There is a Swahili saying that’s similar saying to this Maragoli proverb. It goes, ng’ombe ya maskini haizai mapacha. But I find the Lulogooli version, Imburi yu mudaka yivura amalongo dave, more pungent. Simply because twinning in goats is naturally a more probable occurrence than in cattle.



Science has it that the incidence of twinning for cattle is a partly 1%. For goats, however, is 13 to 44 %. Therefore, to hold the expectation that your goat will twin when they bring forth kids is a reasonable one. But even with this high chance of twinning among goats (44 percent is almost a one in two chance) this Maragoli proverb cautions the poor man (mudaka) against being so optimistic when their doe gets pregnant.

But why is this so?

How Goats Offer A Path To Escaping The Poverty Trap

Thanks to the higher incidence of twinning in goats, I have witnessed my kith and kin grow wealth via a tried and tested route. It starts by rearing a few engohko (chicken, Lulogooli) and sell them during sigukuu (Christmas festivities, Lulogooli) .

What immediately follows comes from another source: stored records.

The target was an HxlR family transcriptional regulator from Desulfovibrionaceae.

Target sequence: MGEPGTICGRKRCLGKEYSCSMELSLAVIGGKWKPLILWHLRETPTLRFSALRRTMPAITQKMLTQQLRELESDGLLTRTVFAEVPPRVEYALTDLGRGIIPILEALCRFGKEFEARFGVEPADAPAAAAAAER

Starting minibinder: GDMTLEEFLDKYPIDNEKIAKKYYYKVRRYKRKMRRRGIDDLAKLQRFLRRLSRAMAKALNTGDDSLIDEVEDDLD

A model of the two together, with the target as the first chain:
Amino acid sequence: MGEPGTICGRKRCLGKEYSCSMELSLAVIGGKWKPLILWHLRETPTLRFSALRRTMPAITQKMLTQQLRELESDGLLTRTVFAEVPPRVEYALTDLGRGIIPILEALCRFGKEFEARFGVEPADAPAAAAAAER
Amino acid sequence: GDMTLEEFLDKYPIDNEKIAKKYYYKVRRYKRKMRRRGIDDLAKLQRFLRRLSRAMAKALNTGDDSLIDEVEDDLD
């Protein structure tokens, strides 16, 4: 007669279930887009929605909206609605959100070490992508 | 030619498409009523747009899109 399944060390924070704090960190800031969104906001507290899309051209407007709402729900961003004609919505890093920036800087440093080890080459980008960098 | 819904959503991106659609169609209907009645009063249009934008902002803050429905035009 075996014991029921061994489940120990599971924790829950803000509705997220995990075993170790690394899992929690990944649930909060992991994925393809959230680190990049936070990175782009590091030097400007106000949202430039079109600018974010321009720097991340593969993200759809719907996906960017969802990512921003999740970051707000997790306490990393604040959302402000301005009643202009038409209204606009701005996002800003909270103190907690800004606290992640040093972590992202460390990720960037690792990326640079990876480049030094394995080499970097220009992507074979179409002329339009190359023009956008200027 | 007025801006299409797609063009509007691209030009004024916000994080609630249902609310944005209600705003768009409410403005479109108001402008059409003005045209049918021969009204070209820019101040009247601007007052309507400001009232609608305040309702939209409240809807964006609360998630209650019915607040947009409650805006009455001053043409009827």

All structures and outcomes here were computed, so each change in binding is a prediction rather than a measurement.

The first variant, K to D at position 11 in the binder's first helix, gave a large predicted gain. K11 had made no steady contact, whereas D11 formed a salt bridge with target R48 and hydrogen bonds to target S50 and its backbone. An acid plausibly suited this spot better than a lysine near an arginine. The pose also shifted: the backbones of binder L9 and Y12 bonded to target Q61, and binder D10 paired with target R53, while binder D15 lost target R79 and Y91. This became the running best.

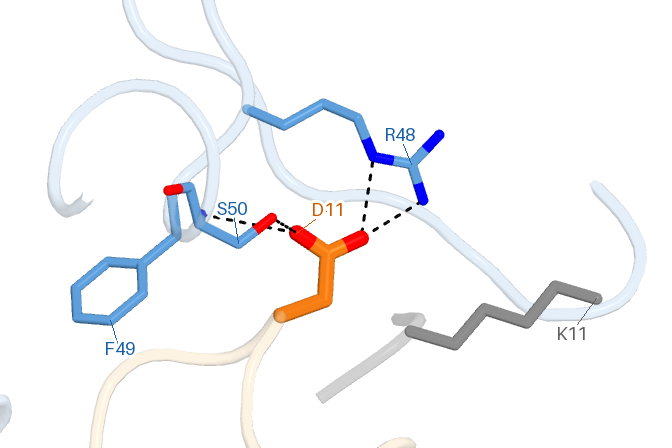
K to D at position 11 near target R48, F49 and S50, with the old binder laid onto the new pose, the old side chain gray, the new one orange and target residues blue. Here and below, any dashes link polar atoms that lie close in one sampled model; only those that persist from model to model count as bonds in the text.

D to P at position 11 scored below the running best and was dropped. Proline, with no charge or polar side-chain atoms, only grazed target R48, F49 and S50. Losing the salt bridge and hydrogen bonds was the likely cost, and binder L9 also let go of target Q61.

They would then use the proceeds from sale of chicken to purchase two goat does. In the times of my grandfather, all that pertained growing a herd from the two goat does would be left to us, the boy child, as we herded the animals by the river bank.

Today,  I’ve seen my cousins scrape a few coins – proceeds from kurukisha kwa ndume. With the mating done with, all that’s left is a prayerful gamble. Given that the Maragoli aren’t famed for their herdsmen skills, prayer is indeed needed. This is because the weather in deep Maragoli land isn’t particularly favorable to rearing goats. Therefore a lot of beseeching Nyasaye is needed so as to get through intractable deaths of goat kids at birth and during infancy.

From Goats To Cattle

Some, mostly the ones with a healthy chicken stock, survive the deaths and are able to raise the mandatory three goats minimum needed for the next step. With three grown goats, depending on the time of the year, it is easy to raise circa Ksh. 12000- 18000.  The equivalent of 100 to 200 dollars. Enough money to purchase a good ekelori (heifer, Lulogooli).

Most however never get to owning a heifer. This is because they soon run out of chicken – essentially seed capital to enable them to try out this dance year in and out. Their fate is alike Arsene Wenger’s Arsenal. A draining story of flash on the pan hope that is followed by long periods of bust and the ever shifting mirage of “next time”. After several cycles of hope and burn, most villagers seeking to escape poverty have only a solitary imburi to show for their efforts.  

Often it will be a doe that doesn’t ‘catch’ pregnancy. Morever, their wealth will have been reduced to a feeble stock of chicken that get wiped out with every cycle of perennial bird disease epidemics that today sweep ever so often through Mulogoli’s land.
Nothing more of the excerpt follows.